▶ **Task prompt**:
Your job is to retype all of the data word for word, leaving every image out.

▶ **Input**:
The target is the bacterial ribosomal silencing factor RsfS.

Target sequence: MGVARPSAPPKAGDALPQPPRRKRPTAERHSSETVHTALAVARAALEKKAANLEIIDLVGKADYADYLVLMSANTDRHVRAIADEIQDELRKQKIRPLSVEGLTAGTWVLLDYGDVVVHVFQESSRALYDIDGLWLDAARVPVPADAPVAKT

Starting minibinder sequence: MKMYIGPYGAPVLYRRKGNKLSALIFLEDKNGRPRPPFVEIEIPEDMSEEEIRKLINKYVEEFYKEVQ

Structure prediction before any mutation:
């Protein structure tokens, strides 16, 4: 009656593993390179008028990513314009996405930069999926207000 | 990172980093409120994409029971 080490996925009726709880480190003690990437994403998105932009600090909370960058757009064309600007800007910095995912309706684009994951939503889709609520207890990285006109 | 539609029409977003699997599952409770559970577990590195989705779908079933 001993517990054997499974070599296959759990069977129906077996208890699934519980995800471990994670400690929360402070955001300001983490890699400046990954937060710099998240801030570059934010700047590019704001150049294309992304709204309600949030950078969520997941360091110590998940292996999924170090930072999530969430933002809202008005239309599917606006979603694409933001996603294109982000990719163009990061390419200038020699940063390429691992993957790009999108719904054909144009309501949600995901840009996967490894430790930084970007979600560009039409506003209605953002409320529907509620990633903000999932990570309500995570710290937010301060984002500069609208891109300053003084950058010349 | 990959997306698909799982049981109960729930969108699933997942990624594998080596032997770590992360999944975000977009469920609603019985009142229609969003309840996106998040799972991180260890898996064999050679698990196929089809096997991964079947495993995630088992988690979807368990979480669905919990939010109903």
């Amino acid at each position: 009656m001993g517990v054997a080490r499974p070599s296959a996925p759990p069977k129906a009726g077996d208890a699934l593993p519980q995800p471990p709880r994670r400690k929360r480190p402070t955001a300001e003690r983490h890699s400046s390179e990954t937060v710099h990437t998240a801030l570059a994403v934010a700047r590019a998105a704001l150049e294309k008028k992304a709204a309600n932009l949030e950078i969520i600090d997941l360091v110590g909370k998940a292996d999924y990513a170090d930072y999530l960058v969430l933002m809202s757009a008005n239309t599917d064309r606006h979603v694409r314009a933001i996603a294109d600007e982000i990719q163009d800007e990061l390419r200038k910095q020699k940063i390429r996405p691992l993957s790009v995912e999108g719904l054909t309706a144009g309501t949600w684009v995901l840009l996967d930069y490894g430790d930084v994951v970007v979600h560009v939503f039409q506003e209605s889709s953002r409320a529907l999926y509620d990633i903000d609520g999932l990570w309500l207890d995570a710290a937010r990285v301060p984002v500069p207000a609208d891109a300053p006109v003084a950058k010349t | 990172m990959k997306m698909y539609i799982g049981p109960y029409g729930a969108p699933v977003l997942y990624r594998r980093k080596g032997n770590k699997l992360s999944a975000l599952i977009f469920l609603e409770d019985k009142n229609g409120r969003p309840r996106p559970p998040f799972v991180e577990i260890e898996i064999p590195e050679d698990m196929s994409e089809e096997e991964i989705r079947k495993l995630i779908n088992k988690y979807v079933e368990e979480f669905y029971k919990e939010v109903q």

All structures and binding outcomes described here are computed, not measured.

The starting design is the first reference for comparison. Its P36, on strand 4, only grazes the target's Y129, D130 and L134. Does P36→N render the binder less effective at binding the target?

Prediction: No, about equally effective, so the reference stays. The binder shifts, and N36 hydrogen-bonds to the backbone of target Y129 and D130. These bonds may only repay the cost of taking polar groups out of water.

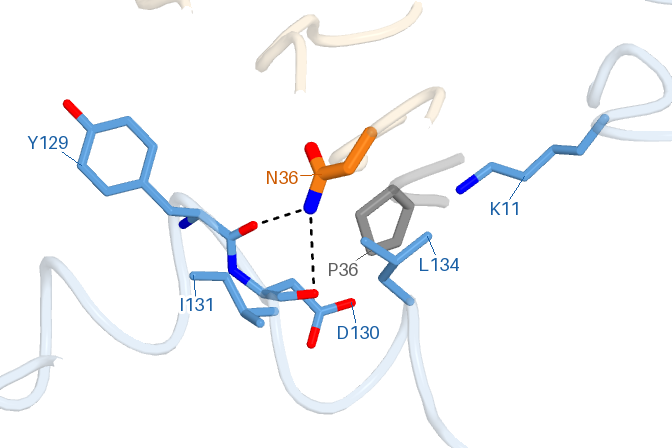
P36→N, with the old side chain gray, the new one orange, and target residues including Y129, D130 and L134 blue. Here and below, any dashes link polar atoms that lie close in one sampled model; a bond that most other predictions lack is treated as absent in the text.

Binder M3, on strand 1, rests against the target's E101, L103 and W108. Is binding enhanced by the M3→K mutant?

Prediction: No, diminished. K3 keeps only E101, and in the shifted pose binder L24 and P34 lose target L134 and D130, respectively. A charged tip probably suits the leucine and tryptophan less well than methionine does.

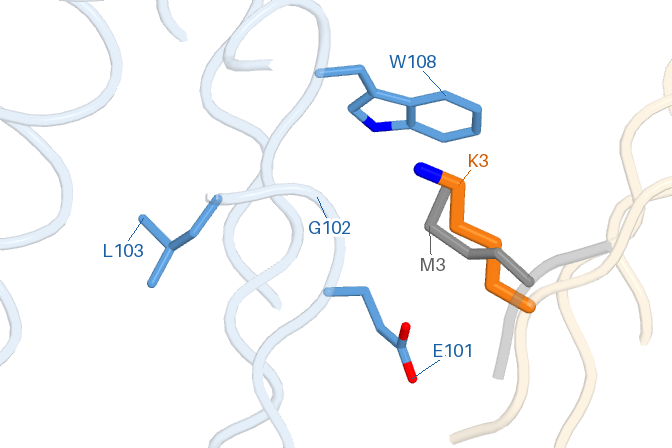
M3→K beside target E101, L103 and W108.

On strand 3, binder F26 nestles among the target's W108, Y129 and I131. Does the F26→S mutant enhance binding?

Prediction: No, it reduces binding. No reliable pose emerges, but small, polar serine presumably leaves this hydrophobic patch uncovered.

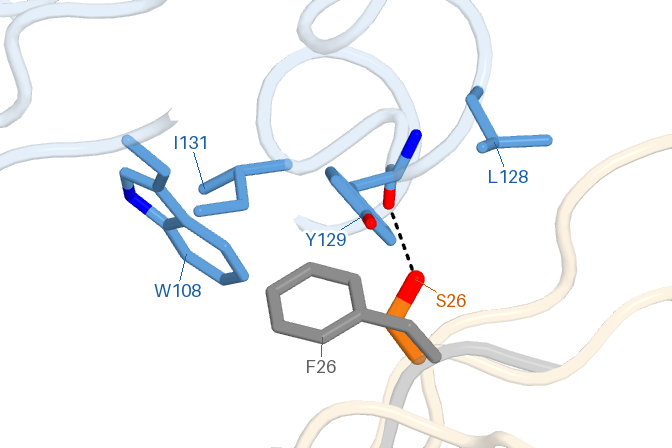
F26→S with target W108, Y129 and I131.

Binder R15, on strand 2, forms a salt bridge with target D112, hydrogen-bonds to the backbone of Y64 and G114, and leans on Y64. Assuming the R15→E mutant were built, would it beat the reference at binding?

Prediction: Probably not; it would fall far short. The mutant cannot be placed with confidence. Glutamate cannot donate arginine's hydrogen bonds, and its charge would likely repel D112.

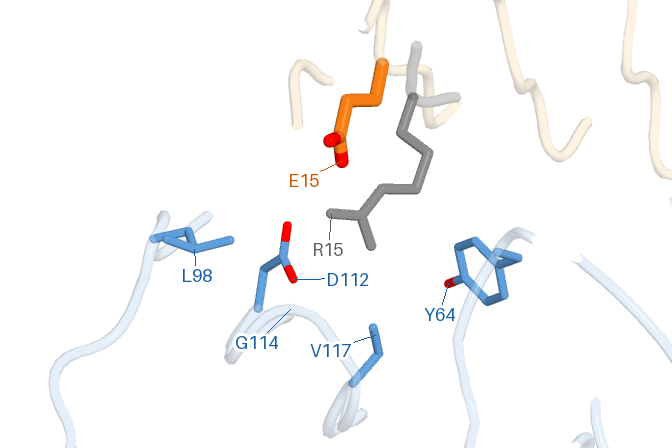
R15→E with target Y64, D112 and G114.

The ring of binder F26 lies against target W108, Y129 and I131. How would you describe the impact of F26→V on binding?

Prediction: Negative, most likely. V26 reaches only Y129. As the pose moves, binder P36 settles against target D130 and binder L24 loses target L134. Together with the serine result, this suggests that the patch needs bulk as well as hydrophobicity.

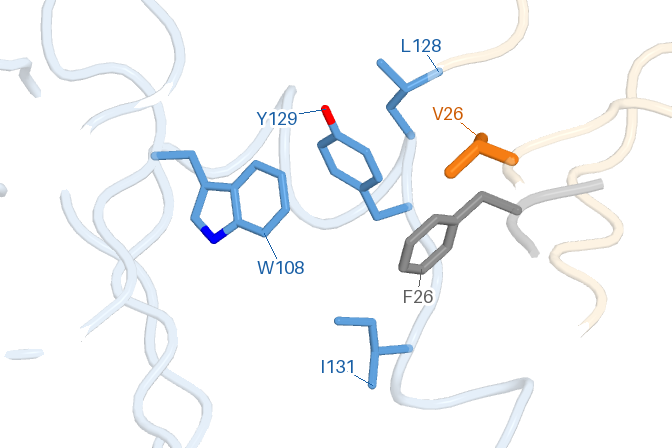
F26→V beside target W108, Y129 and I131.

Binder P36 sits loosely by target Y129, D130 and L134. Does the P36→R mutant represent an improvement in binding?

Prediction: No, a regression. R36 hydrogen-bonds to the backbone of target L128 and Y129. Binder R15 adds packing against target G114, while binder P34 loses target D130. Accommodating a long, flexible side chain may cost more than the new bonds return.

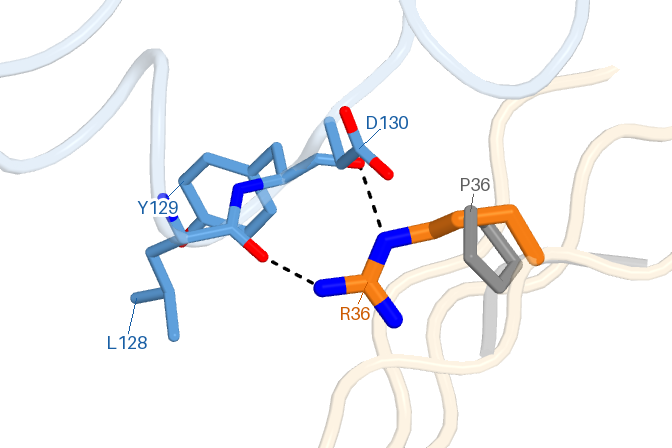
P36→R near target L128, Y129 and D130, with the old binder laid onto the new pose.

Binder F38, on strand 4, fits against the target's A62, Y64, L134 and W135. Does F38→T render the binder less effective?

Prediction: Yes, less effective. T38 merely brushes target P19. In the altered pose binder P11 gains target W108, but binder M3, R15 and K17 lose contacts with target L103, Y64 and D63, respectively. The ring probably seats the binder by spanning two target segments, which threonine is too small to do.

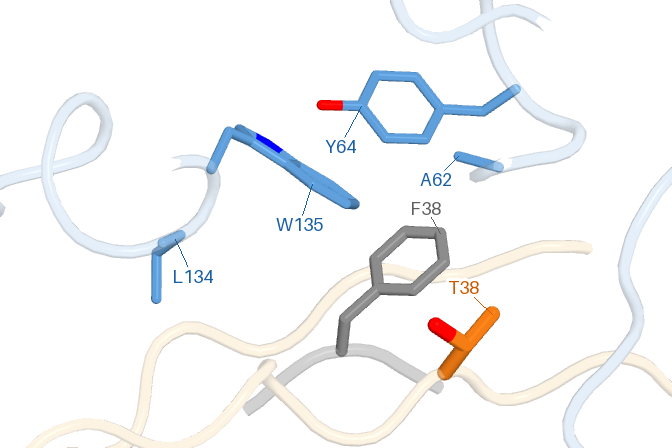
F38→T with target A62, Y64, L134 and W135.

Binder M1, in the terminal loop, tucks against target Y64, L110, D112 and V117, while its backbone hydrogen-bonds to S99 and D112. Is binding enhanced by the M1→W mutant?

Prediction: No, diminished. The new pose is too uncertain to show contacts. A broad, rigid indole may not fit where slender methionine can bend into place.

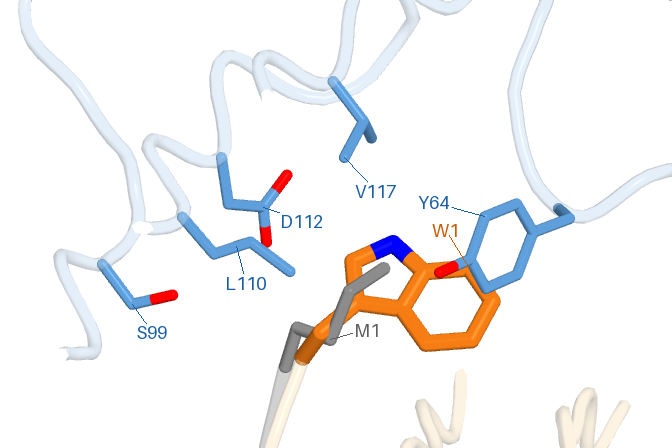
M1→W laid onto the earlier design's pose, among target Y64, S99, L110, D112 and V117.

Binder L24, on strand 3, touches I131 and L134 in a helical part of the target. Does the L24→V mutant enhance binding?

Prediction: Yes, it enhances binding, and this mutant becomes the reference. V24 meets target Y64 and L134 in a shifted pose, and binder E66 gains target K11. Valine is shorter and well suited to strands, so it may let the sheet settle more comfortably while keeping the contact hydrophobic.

▶ **Task output**:
The target is the bacterial ribosomal silencing factor RsfS.

Target sequence: MGVARPSAPPKAGDALPQPPRRKRPTAERHSSETVHTALAVARAALEKKAANLEIIDLVGKADYADYLVLMSANTDRHVRAIADEIQDELRKQKIRPLSVEGLTAGTWVLLDYGDVVVHVFQESSRALYDIDGLWLDAARVPVPADAPVAKT

Starting minibinder sequence: MKMYIGPYGAPVLYRRKGNKLSALIFLEDKNGRPRPPFVEIEIPEDMSEEEIRKLINKYVEEFYKEVQ

Structure prediction before any mutation:
């Protein structure tokens, strides 16, 4: 009656593993390179008028990513314009996405930069999926207000 | 990172980093409120994409029971 080490996925009726709880480190003690990437994403998105932009600090909370960058757009064309600007800007910095995912309706684009994951939503889709609520207890990285006109 | 539609029409977003699997599952409770559970577990590195989705779908079933 001993517990054997499974070599296959759990069977129906077996208890699934519980995800471990994670400690929360402070955001300001983490890699400046990954937060710099998240801030570059934010700047590019704001150049294309992304709204309600949030950078969520997941360091110590998940292996999924170090930072999530969430933002809202008005239309599917606006979603694409933001996603294109982000990719163009990061390419200038020699940063390429691992993957790009999108719904054909144009309501949600995901840009996967490894430790930084970007979600560009039409506003209605953002409320529907509620990633903000999932990570309500995570710290937010301060984002500069609208891109300053003084950058010349 | 990959997306698909799982049981109960729930969108699933997942990624594998080596032997770590992360999944975000977009469920609603019985009142229609969003309840996106998040799972991180260890898996064999050679698990196929089809096997991964079947495993995630088992988690979807368990979480669905919990939010109903």
């Amino acid at each position: 009656m001993g517990v054997a080490r499974p070599s296959a996925p759990p069977k129906a009726g077996d208890a699934l593993p519980q995800p471990p709880r994670r400690k929360r480190p402070t955001a300001e003690r983490h890699s400046s390179e990954t937060v710099h990437t998240a801030l570059a994403v934010a700047r590019a998105a704001l150049e294309k008028k992304a709204a309600n932009l949030e950078i969520i600090d997941l360091v110590g909370k998940a292996d999924y990513a170090d930072y999530l960058v969430l933002m809202s757009a008005n239309t599917d064309r606006h979603v694409r314009a933001i996603a294109d600007e982000i990719q163009d800007e990061l390419r200038k910095q020699k940063i390429r996405p691992l993957s790009v995912e999108g719904l054909t309706a144009g309501t949600w684009v995901l840009l996967d930069y490894g430790d930084v994951v970007v979600h560009v939503f039409q506003e209605s889709s953002r409320a529907l999926y509620d990633i903000d609520g999932l990570w309500l207890d995570a710290a937010r990285v301060p984002v500069p207000a609208d891109a300053p006109v003084a950058k010349t | 990172m990959k997306m698909y539609i799982g049981p109960y029409g729930a969108p699933v977003l997942y990624r594998r980093k080596g032997n770590k699997l992360s999944a975000l599952i977009f469920l609603e409770d019985k009142n229609g409120r969003p309840r996106p559970p998040f799972v991180e577990i260890e898996i064999p590195e050679d698990m196929s994409e089809e096997e991964i989705r079947k495993l995630i779908n088992k988690y979807v079933e368990e979480f669905y029971k919990e939010v109903q």

All structures and binding outcomes described here are computed, not measured.

The starting design is the first reference for comparison. Its P36, on strand 4, only grazes the target's Y129, D130 and L134. Does P36→N render the binder less effective at binding the target?

Prediction: No, about equally effective, so the reference stays. The binder shifts, and N36 hydrogen-bonds to the backbone of target Y129 and D130. These bonds may only repay the cost of taking polar groups out of water.

P36→N, with the old side chain gray, the new one orange, and target residues including Y129, D130 and L134 blue. Here and below, any dashes link polar atoms that lie close in one sampled model; a bond that most other predictions lack is treated as absent in the text.

Binder M3, on strand 1, rests against the target's E101, L103 and W108. Is binding enhanced by the M3→K mutant?

Prediction: No, diminished. K3 keeps only E101, and in the shifted pose binder L24 and P34 lose target L134 and D130, respectively. A charged tip probably suits the leucine and tryptophan less well than methionine does.

M3→K beside target E101, L103 and W108.

On strand 3, binder F26 nestles among the target's W108, Y129 and I131. Does the F26→S mutant enhance binding?

Prediction: No, it reduces binding. No reliable pose emerges, but small, polar serine presumably leaves this hydrophobic patch uncovered.

F26→S with target W108, Y129 and I131.

Binder R15, on strand 2, forms a salt bridge with target D112, hydrogen-bonds to the backbone of Y64 and G114, and leans on Y64. Assuming the R15→E mutant were built, would it beat the reference at binding?

Prediction: Probably not; it would fall far short. The mutant cannot be placed with confidence. Glutamate cannot donate arginine's hydrogen bonds, and its charge would likely repel D112.

R15→E with target Y64, D112 and G114.

The ring of binder F26 lies against target W108, Y129 and I131. How would you describe the impact of F26→V on binding?

Prediction: Negative, most likely. V26 reaches only Y129. As the pose moves, binder P36 settles against target D130 and binder L24 loses target L134. Together with the serine result, this suggests that the patch needs bulk as well as hydrophobicity.

F26→V beside target W108, Y129 and I131.

Binder P36 sits loosely by target Y129, D130 and L134. Does the P36→R mutant represent an improvement in binding?

Prediction: No, a regression. R36 hydrogen-bonds to the backbone of target L128 and Y129. Binder R15 adds packing against target G114, while binder P34 loses target D130. Accommodating a long, flexible side chain may cost more than the new bonds return.

P36→R near target L128, Y129 and D130, with the old binder laid onto the new pose.

Binder F38, on strand 4, fits against the target's A62, Y64, L134 and W135. Does F38→T render the binder less effective?

Prediction: Yes, less effective. T38 merely brushes target P19. In the altered pose binder P11 gains target W108, but binder M3, R15 and K17 lose contacts with target L103, Y64 and D63, respectively. The ring probably seats the binder by spanning two target segments, which threonine is too small to do.

F38→T with target A62, Y64, L134 and W135.

Binder M1, in the terminal loop, tucks against target Y64, L110, D112 and V117, while its backbone hydrogen-bonds to S99 and D112. Is binding enhanced by the M1→W mutant?

Prediction: No, diminished. The new pose is too uncertain to show contacts. A broad, rigid indole may not fit where slender methionine can bend into place.

M1→W laid onto the earlier design's pose, among target Y64, S99, L110, D112 and V117.

Binder L24, on strand 3, touches I131 and L134 in a helical part of the target. Does the L24→V mutant enhance binding?

Prediction: Yes, it enhances binding, and this mutant becomes the reference. V24 meets target Y64 and L134 in a shifted pose, and binder E66 gains target K11. Valine is shorter and well suited to strands, so it may let the sheet settle more comfortably while keeping the contact hydrophobic.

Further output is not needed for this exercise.